Start of RECORDS FOR THIS TASK
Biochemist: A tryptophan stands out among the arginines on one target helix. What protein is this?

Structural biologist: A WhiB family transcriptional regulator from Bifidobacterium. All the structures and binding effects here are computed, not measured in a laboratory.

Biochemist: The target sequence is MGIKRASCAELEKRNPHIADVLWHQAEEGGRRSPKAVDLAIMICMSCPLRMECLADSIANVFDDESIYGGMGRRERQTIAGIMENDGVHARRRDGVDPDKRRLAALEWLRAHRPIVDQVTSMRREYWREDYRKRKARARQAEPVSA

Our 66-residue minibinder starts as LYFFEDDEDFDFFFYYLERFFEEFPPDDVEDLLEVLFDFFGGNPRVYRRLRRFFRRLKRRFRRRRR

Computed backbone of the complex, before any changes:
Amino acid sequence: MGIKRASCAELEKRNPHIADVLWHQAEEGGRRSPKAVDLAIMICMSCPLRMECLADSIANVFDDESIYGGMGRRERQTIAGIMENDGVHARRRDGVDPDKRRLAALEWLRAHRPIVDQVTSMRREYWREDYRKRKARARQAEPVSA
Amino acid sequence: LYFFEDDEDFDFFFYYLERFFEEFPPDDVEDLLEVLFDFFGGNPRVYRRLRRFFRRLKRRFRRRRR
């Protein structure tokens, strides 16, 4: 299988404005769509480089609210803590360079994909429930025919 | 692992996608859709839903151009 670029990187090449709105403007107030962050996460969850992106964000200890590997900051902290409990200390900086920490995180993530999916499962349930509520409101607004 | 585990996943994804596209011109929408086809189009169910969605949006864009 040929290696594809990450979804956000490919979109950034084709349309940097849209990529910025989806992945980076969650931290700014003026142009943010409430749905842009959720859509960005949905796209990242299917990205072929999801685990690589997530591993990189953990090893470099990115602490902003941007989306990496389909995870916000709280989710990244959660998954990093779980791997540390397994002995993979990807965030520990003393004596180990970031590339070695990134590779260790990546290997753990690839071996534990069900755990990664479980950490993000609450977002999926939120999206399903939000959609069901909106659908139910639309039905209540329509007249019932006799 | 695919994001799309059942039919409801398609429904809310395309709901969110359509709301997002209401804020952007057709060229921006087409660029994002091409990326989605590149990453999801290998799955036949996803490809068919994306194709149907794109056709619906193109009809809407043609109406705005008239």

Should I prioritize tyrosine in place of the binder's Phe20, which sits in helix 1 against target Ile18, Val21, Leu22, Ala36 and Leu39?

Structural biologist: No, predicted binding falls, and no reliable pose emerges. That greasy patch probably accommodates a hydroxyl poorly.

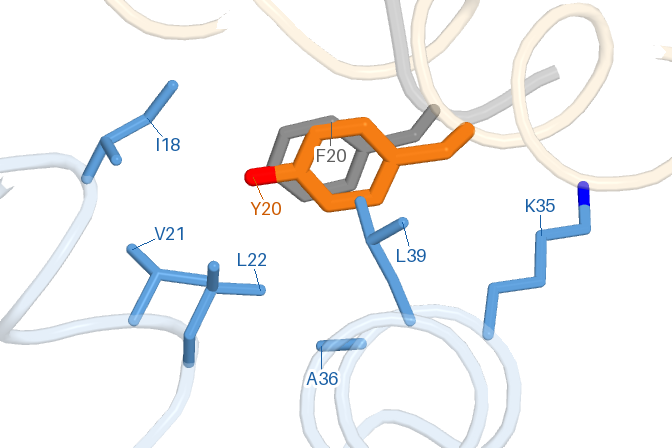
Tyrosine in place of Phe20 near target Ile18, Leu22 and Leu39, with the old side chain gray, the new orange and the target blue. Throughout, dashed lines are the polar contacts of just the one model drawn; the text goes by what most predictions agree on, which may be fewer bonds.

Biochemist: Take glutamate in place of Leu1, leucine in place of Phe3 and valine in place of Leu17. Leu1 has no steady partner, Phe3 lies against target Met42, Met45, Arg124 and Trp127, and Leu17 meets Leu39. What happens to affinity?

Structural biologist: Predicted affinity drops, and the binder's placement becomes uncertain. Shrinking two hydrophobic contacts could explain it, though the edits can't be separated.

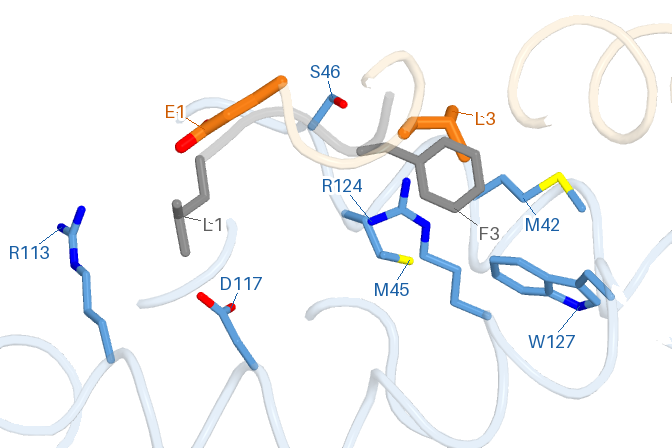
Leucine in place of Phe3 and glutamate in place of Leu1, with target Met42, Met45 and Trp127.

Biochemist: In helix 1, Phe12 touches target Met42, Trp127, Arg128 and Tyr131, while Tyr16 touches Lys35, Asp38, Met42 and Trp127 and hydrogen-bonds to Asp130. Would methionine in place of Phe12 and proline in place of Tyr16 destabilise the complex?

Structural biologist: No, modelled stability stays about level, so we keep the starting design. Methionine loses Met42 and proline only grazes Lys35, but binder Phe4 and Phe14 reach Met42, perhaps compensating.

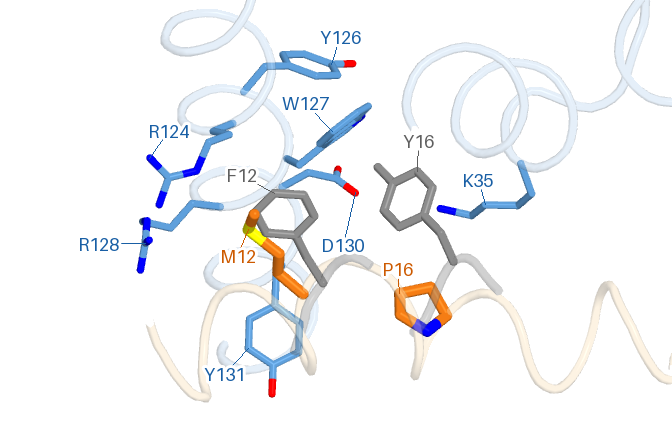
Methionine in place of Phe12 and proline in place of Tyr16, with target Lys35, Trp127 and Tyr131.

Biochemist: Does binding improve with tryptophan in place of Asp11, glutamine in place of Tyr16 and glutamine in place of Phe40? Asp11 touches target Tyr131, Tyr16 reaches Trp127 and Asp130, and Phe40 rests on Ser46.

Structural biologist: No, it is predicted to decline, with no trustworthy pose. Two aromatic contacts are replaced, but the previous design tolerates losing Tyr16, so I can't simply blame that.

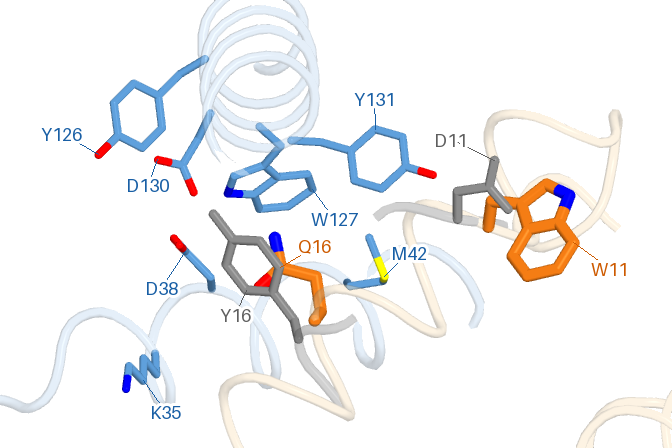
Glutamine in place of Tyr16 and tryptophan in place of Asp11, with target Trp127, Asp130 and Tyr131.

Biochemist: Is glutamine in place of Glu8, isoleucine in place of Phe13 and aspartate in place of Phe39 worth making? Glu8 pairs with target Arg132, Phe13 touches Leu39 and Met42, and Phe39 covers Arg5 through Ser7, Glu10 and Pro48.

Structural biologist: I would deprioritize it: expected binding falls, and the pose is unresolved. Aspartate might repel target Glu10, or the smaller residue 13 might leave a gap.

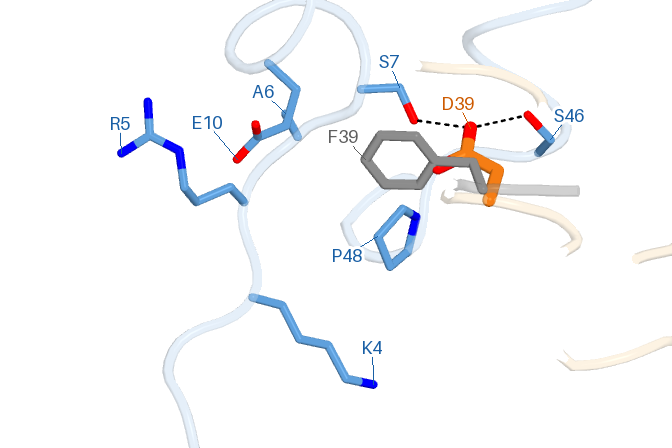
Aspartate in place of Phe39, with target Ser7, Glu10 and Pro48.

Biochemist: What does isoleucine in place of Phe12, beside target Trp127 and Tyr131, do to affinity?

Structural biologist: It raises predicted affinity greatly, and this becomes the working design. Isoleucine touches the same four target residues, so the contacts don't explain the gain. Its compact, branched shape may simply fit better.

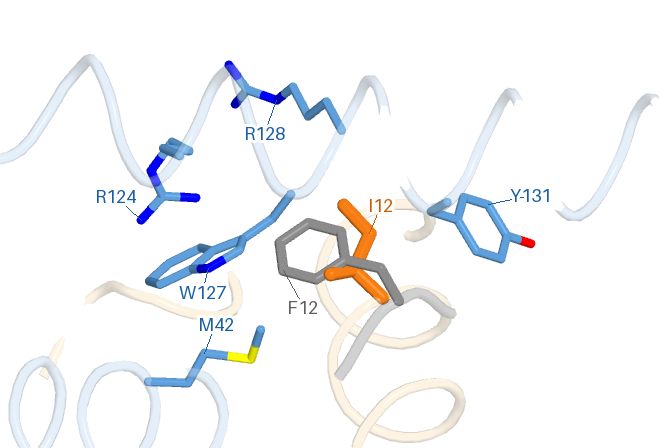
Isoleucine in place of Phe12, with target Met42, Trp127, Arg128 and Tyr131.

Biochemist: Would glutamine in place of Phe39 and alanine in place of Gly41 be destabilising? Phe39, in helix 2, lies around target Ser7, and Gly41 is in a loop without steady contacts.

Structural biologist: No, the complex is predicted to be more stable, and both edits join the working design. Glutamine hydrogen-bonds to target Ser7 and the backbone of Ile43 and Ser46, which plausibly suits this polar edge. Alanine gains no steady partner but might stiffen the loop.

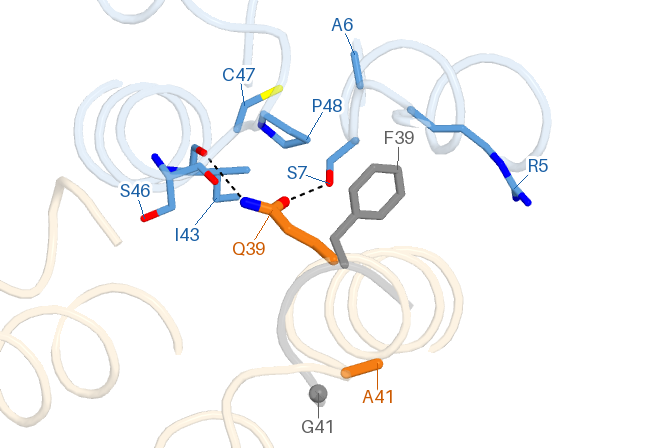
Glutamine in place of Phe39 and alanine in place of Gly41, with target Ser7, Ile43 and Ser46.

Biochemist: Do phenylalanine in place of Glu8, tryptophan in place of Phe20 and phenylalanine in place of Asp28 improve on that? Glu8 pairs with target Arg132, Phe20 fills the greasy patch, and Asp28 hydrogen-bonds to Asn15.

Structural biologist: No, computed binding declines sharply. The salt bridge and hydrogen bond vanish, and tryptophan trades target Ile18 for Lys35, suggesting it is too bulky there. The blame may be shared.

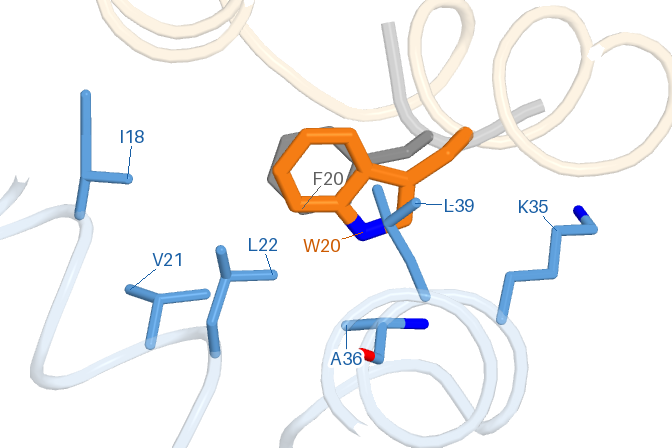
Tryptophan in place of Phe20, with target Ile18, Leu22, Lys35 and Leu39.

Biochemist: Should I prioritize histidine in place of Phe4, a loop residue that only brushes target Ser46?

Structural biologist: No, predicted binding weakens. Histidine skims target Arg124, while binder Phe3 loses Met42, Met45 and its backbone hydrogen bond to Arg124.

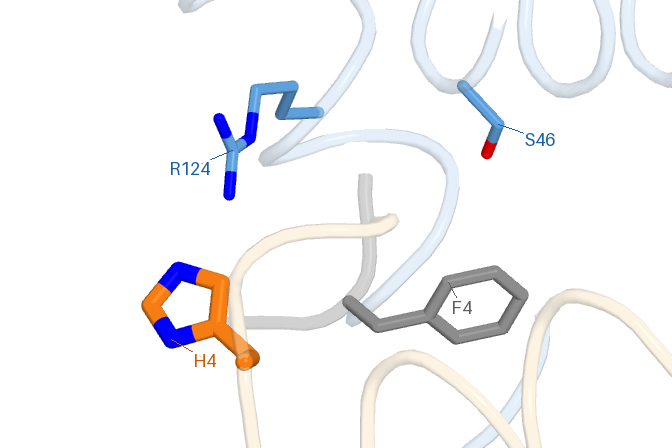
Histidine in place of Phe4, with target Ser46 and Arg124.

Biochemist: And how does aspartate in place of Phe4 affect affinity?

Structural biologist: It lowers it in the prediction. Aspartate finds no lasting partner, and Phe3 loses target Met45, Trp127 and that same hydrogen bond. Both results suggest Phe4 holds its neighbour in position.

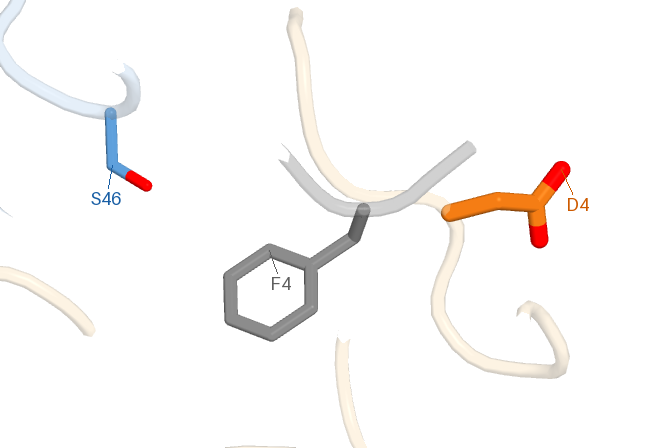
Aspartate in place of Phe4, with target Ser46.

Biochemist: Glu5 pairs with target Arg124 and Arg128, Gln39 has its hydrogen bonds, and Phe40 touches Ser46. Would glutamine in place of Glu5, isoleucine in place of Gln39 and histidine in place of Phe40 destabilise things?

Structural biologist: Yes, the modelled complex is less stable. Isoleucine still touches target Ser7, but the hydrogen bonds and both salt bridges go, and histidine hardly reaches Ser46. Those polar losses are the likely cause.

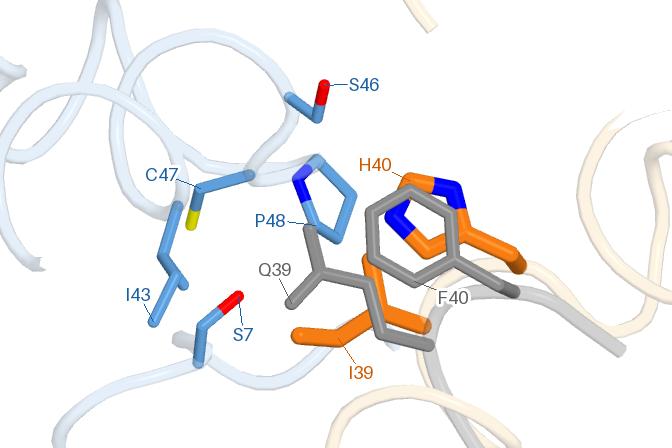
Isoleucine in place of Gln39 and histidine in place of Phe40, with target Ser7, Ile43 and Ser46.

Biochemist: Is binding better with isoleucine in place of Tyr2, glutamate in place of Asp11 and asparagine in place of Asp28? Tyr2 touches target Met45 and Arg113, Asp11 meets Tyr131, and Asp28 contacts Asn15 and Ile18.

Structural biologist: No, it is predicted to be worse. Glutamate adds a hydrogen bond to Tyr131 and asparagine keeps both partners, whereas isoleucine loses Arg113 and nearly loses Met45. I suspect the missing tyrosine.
End of RECORDS FOR THIS TASK
PROBLEM STATEMENT -
Now reproduce all of the entries precisely, with no pictures in the copy.

RESULT -
Biochemist: A tryptophan stands out among the arginines on one target helix. What protein is this?

Structural biologist: A WhiB family transcriptional regulator from Bifidobacterium. All the structures and binding effects here are computed, not measured in a laboratory.

Biochemist: The target sequence is MGIKRASCAELEKRNPHIADVLWHQAEEGGRRSPKAVDLAIMICMSCPLRMECLADSIANVFDDESIYGGMGRRERQTIAGIMENDGVHARRRDGVDPDKRRLAALEWLRAHRPIVDQVTSMRREYWREDYRKRKARARQAEPVSA

Our 66-residue minibinder starts as LYFFEDDEDFDFFFYYLERFFEEFPPDDVEDLLEVLFDFFGGNPRVYRRLRRFFRRLKRRFRRRRR

Computed backbone of the complex, before any changes:
Amino acid sequence: MGIKRASCAELEKRNPHIADVLWHQAEEGGRRSPKAVDLAIMICMSCPLRMECLADSIANVFDDESIYGGMGRRERQTIAGIMENDGVHARRRDGVDPDKRRLAALEWLRAHRPIVDQVTSMRREYWREDYRKRKARARQAEPVSA
Amino acid sequence: LYFFEDDEDFDFFFYYLERFFEEFPPDDVEDLLEVLFDFFGGNPRVYRRLRRFFRRLKRRFRRRRR
């Protein structure tokens, strides 16, 4: 299988404005769509480089609210803590360079994909429930025919 | 692992996608859709839903151009 670029990187090449709105403007107030962050996460969850992106964000200890590997900051902290409990200390900086920490995180993530999916499962349930509520409101607004 | 585990996943994804596209011109929408086809189009169910969605949006864009 040929290696594809990450979804956000490919979109950034084709349309940097849209990529910025989806992945980076969650931290700014003026142009943010409430749905842009959720859509960005949905796209990242299917990205072929999801685990690589997530591993990189953990090893470099990115602490902003941007989306990496389909995870916000709280989710990244959660998954990093779980791997540390397994002995993979990807965030520990003393004596180990970031590339070695990134590779260790990546290997753990690839071996534990069900755990990664479980950490993000609450977002999926939120999206399903939000959609069901909106659908139910639309039905209540329509007249019932006799 | 695919994001799309059942039919409801398609429904809310395309709901969110359509709301997002209401804020952007057709060229921006087409660029994002091409990326989605590149990453999801290998799955036949996803490809068919994306194709149907794109056709619906193109009809809407043609109406705005008239």

Should I prioritize tyrosine in place of the binder's Phe20, which sits in helix 1 against target Ile18, Val21, Leu22, Ala36 and Leu39?

Structural biologist: No, predicted binding falls, and no reliable pose emerges. That greasy patch probably accommodates a hydroxyl poorly.

Tyrosine in place of Phe20 near target Ile18, Leu22 and Leu39, with the old side chain gray, the new orange and the target blue. Throughout, dashed lines are the polar contacts of just the one model drawn; the text goes by what most predictions agree on, which may be fewer bonds.

Biochemist: Take glutamate in place of Leu1, leucine in place of Phe3 and valine in place of Leu17. Leu1 has no steady partner, Phe3 lies against target Met42, Met45, Arg124 and Trp127, and Leu17 meets Leu39. What happens to affinity?

Structural biologist: Predicted affinity drops, and the binder's placement becomes uncertain. Shrinking two hydrophobic contacts could explain it, though the edits can't be separated.

Leucine in place of Phe3 and glutamate in place of Leu1, with target Met42, Met45 and Trp127.

Biochemist: In helix 1, Phe12 touches target Met42, Trp127, Arg128 and Tyr131, while Tyr16 touches Lys35, Asp38, Met42 and Trp127 and hydrogen-bonds to Asp130. Would methionine in place of Phe12 and proline in place of Tyr16 destabilise the complex?

Structural biologist: No, modelled stability stays about level, so we keep the starting design. Methionine loses Met42 and proline only grazes Lys35, but binder Phe4 and Phe14 reach Met42, perhaps compensating.

Methionine in place of Phe12 and proline in place of Tyr16, with target Lys35, Trp127 and Tyr131.

Biochemist: Does binding improve with tryptophan in place of Asp11, glutamine in place of Tyr16 and glutamine in place of Phe40? Asp11 touches target Tyr131, Tyr16 reaches Trp127 and Asp130, and Phe40 rests on Ser46.

Structural biologist: No, it is predicted to decline, with no trustworthy pose. Two aromatic contacts are replaced, but the previous design tolerates losing Tyr16, so I can't simply blame that.

Glutamine in place of Tyr16 and tryptophan in place of Asp11, with target Trp127, Asp130 and Tyr131.

Biochemist: Is glutamine in place of Glu8, isoleucine in place of Phe13 and aspartate in place of Phe39 worth making? Glu8 pairs with target Arg132, Phe13 touches Leu39 and Met42, and Phe39 covers Arg5 through Ser7, Glu10 and Pro48.

Structural biologist: I would deprioritize it: expected binding falls, and the pose is unresolved. Aspartate might repel target Glu10, or the smaller residue 13 might leave a gap.

Aspartate in place of Phe39, with target Ser7, Glu10 and Pro48.

Biochemist: What does isoleucine in place of Phe12, beside target Trp127 and Tyr131, do to affinity?

Structural biologist: It raises predicted affinity greatly, and this becomes the working design. Isoleucine touches the same four target residues, so the contacts don't explain the gain. Its compact, branched shape may simply fit better.

Isoleucine in place of Phe12, with target Met42, Trp127, Arg128 and Tyr131.

Biochemist: Would glutamine in place of Phe39 and alanine in place of Gly41 be destabilising? Phe39, in helix 2, lies around target Ser7, and Gly41 is in a loop without steady contacts.

Structural biologist: No, the complex is predicted to be more stable, and both edits join the working design. Glutamine hydrogen-bonds to target Ser7 and the backbone of Ile43 and Ser46, which plausibly suits this polar edge. Alanine gains no steady partner but might stiffen the loop.

Glutamine in place of Phe39 and alanine in place of Gly41, with target Ser7, Ile43 and Ser46.

Biochemist: Do phenylalanine in place of Glu8, tryptophan in place of Phe20 and phenylalanine in place of Asp28 improve on that? Glu8 pairs with target Arg132, Phe20 fills the greasy patch, and Asp28 hydrogen-bonds to Asn15.

Structural biologist: No, computed binding declines sharply. The salt bridge and hydrogen bond vanish, and tryptophan trades target Ile18 for Lys35, suggesting it is too bulky there. The blame may be shared.

Tryptophan in place of Phe20, with target Ile18, Leu22, Lys35 and Leu39.

Biochemist: Should I prioritize histidine in place of Phe4, a loop residue that only brushes target Ser46?

Structural biologist: No, predicted binding weakens. Histidine skims target Arg124, while binder Phe3 loses Met42, Met45 and its backbone hydrogen bond to Arg124.

Histidine in place of Phe4, with target Ser46 and Arg124.

Biochemist: And how does aspartate in place of Phe4 affect affinity?

Structural biologist: It lowers it in the prediction. Aspartate finds no lasting partner, and Phe3 loses target Met45, Trp127 and that same hydrogen bond. Both results suggest Phe4 holds its neighbour in position.

Aspartate in place of Phe4, with target Ser46.

Biochemist: Glu5 pairs with target Arg124 and Arg128, Gln39 has its hydrogen bonds, and Phe40 touches Ser46. Would glutamine in place of Glu5, isoleucine in place of Gln39 and histidine in place of Phe40 destabilise things?

Structural biologist: Yes, the modelled complex is less stable. Isoleucine still touches target Ser7, but the hydrogen bonds and both salt bridges go, and histidine hardly reaches Ser46. Those polar losses are the likely cause.

Isoleucine in place of Gln39 and histidine in place of Phe40, with target Ser7, Ile43 and Ser46.

Biochemist: Is binding better with isoleucine in place of Tyr2, glutamate in place of Asp11 and asparagine in place of Asp28? Tyr2 touches target Met45 and Arg113, Asp11 meets Tyr131, and Asp28 contacts Asn15 and Ile18.

Structural biologist: No, it is predicted to be worse. Glutamate adds a hydrogen bond to Tyr131 and asparagine keeps both partners, whereas isoleucine loses Arg113 and nearly loses Met45. I suspect the missing tyrosine.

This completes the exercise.